Conference let me tell you this: Mr Cameron you are not a salesman you are a conman.

The Conservative party, which is striving so hard to paint itself as fresh and different, remains the same vehicle.

Make no mistake, he is a social conservative and his claim to the progressive mantle of politics is as cynical as it is laughable.

Liberal Democrats it is up to us to ensure the British public is not deceived by Mr Cameron.

Nick is up for this. I am up for this. And Liberal Democrats are up for this.

Conference, over the last four years I have been humbled by the support and kindness of so many of you.

I thank you for the good times.

Four years ago members of my family were here as I became party president, my good mother among them.

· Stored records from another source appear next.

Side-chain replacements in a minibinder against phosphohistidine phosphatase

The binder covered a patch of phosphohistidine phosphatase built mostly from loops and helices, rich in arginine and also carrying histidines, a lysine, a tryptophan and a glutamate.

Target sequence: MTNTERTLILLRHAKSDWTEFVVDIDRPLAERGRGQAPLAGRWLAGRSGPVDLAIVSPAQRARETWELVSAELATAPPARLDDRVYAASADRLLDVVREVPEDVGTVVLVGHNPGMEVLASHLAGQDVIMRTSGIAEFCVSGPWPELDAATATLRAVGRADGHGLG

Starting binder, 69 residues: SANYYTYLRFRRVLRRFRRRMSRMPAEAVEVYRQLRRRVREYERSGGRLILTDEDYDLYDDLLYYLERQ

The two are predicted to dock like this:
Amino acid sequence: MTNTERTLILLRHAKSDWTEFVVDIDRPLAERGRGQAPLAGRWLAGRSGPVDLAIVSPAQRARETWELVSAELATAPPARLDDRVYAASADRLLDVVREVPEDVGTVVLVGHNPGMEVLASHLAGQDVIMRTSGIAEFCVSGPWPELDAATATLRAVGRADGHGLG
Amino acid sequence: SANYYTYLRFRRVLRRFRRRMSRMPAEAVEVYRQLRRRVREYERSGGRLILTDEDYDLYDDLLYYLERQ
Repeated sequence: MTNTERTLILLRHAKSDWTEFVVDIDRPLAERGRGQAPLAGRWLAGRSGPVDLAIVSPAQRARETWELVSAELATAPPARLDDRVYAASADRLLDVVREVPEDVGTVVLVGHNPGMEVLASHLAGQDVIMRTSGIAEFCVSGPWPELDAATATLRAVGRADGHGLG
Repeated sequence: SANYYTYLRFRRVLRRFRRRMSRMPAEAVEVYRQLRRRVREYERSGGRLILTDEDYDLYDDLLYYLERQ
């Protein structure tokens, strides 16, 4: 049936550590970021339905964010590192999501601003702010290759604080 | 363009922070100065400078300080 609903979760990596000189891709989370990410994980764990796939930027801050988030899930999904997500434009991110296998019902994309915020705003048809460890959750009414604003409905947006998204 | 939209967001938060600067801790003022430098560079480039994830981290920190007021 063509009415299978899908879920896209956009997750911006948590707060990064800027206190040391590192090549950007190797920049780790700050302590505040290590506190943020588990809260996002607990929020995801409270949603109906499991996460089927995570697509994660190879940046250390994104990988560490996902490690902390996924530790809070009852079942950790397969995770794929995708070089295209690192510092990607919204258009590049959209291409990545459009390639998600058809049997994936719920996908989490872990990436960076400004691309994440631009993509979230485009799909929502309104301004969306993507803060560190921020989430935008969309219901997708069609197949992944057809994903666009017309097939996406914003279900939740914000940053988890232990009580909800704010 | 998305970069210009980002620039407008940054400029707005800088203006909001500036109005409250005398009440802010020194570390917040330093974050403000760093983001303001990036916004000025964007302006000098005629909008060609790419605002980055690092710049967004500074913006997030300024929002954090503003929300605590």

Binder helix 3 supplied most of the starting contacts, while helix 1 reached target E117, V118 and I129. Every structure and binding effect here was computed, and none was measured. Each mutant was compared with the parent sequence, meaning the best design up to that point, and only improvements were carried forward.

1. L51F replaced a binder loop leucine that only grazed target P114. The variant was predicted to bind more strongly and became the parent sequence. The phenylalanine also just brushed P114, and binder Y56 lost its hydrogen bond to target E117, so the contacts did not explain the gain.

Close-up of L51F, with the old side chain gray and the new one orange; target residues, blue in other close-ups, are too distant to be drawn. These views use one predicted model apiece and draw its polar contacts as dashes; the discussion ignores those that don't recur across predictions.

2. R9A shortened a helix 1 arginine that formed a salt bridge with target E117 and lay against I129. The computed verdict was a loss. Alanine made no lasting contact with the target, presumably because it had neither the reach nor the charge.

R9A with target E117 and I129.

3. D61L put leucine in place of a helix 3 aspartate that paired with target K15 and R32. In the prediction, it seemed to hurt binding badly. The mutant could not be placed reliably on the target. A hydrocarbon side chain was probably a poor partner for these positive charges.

Last year I had to dash from the platform at the end of my speech to the QE2 hospital in Birmingham where my mother was fighting for her life.

That day a combination of great NHS care, and bluntly, the miraculous, pulled her through.

Sadly later last year she died.

But at conference you gave a much appreciated round of applause in solidarity for my family and for me.

Conference, the warmth of your gesture showed to me that we are more than just a group of people who carry the same card in our wallets.

We are more than people of personal ambition.

We have a collective vision and a collective hope.

Our vision is far bigger than the aspiration of any one individual.

Our hope is to honour our mothers and fathers by building in this country a fairer, more compassionate and more prosperous future.

That's why we are Liberal Democrats and that's why we will succeed.